Work request -
Lines from the line with "Q100L among target" to the line with "## K57R+E99N" in the entries below, and only those, must be output exactly, with both ends included.

[Data entries]
———

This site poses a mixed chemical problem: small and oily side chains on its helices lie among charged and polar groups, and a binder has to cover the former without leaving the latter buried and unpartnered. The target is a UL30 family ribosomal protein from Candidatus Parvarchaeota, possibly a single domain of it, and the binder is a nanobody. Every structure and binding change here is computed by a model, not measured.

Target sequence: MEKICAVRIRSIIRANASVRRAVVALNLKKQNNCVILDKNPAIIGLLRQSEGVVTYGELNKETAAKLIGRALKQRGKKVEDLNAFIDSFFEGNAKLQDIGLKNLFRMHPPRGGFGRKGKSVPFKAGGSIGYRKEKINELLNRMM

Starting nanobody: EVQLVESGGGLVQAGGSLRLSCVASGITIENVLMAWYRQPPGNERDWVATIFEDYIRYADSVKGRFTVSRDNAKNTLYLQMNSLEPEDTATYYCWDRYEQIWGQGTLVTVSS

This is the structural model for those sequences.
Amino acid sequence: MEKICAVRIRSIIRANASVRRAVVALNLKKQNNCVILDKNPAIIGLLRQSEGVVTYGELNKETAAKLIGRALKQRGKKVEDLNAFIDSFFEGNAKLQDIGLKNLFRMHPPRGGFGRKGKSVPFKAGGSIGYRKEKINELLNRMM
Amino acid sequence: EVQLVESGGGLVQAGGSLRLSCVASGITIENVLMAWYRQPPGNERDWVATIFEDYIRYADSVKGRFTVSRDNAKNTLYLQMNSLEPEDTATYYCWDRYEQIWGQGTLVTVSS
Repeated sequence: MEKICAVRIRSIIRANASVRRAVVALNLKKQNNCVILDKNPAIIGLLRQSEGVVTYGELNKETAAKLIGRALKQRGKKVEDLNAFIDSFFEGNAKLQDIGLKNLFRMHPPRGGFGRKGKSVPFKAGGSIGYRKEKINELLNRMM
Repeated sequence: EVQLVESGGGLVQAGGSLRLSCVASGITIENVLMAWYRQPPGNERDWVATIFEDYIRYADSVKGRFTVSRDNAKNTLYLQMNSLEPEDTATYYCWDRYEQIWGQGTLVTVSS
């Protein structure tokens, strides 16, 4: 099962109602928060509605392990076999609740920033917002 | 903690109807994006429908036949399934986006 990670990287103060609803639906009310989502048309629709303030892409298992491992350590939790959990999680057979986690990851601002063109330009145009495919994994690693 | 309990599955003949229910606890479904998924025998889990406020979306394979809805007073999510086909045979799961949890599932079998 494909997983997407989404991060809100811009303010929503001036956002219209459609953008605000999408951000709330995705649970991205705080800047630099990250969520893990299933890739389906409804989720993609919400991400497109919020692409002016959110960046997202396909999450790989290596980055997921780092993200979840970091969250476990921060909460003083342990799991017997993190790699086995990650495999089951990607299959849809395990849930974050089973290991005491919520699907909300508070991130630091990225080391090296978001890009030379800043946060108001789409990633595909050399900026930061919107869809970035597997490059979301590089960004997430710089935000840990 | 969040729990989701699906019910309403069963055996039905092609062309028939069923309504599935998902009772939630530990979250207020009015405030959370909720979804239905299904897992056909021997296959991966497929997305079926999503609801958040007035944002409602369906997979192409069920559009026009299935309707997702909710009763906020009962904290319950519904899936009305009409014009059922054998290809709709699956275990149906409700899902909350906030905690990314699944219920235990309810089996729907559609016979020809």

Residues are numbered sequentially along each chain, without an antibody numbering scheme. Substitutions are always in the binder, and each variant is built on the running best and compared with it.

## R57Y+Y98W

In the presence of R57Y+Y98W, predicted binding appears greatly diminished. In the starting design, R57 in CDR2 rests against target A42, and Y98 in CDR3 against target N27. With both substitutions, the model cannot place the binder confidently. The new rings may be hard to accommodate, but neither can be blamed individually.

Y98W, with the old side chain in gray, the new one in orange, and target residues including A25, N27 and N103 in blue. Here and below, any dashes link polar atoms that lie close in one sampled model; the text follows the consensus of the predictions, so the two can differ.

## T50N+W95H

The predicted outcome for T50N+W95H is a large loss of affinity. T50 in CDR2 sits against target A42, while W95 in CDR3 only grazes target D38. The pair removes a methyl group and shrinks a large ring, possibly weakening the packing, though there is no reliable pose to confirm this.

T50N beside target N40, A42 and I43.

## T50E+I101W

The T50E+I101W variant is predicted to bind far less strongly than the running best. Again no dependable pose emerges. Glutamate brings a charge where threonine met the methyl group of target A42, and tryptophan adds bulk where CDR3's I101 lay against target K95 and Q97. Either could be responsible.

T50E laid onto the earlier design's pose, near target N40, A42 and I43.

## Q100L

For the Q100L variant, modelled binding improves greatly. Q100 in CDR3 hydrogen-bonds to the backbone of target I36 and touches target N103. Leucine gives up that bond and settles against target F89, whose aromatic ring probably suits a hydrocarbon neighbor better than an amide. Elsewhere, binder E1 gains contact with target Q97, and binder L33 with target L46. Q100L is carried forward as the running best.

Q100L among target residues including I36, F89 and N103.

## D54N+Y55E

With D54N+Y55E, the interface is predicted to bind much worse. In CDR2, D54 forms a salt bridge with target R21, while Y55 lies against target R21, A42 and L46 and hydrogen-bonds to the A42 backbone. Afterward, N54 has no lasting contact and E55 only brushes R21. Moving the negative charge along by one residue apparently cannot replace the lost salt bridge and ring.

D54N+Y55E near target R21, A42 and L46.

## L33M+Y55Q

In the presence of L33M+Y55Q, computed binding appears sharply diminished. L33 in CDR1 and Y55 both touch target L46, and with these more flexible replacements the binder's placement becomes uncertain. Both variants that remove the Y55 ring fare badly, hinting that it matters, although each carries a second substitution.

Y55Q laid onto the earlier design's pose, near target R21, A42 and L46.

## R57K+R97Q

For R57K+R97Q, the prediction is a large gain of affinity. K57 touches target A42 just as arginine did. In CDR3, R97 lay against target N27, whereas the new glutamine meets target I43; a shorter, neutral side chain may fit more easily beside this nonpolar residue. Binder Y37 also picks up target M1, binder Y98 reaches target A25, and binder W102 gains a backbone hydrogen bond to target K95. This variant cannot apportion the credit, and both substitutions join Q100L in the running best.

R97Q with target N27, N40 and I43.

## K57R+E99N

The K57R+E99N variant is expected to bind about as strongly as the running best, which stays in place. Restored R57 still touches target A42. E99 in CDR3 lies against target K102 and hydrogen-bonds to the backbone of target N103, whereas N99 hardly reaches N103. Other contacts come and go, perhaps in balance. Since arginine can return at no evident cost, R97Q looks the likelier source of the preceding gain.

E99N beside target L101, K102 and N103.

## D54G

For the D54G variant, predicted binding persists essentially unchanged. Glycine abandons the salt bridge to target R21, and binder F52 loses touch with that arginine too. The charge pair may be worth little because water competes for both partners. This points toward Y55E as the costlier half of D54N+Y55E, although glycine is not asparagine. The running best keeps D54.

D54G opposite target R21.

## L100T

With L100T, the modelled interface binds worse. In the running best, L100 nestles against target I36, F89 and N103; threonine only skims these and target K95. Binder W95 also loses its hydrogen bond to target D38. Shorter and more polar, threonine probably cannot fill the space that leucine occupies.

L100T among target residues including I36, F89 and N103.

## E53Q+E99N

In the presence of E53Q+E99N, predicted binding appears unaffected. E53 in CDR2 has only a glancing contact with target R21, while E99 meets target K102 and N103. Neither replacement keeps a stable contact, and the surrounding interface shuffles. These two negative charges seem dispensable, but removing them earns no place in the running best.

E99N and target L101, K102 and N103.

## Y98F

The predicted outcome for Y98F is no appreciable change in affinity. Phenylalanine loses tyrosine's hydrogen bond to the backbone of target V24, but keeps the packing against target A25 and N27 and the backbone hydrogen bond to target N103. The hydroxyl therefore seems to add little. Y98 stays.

———

Task solution -
Q100L among target residues including I36, F89 and N103.

## D54N+Y55E

With D54N+Y55E, the interface is predicted to bind much worse. In CDR2, D54 forms a salt bridge with target R21, while Y55 lies against target R21, A42 and L46 and hydrogen-bonds to the A42 backbone. Afterward, N54 has no lasting contact and E55 only brushes R21. Moving the negative charge along by one residue apparently cannot replace the lost salt bridge and ring.

D54N+Y55E near target R21, A42 and L46.

## L33M+Y55Q

In the presence of L33M+Y55Q, computed binding appears sharply diminished. L33 in CDR1 and Y55 both touch target L46, and with these more flexible replacements the binder's placement becomes uncertain. Both variants that remove the Y55 ring fare badly, hinting that it matters, although each carries a second substitution.

Y55Q laid onto the earlier design's pose, near target R21, A42 and L46.

## R57K+R97Q

For R57K+R97Q, the prediction is a large gain of affinity. K57 touches target A42 just as arginine did. In CDR3, R97 lay against target N27, whereas the new glutamine meets target I43; a shorter, neutral side chain may fit more easily beside this nonpolar residue. Binder Y37 also picks up target M1, binder Y98 reaches target A25, and binder W102 gains a backbone hydrogen bond to target K95. This variant cannot apportion the credit, and both substitutions join Q100L in the running best.

R97Q with target N27, N40 and I43.

## K57R+E99N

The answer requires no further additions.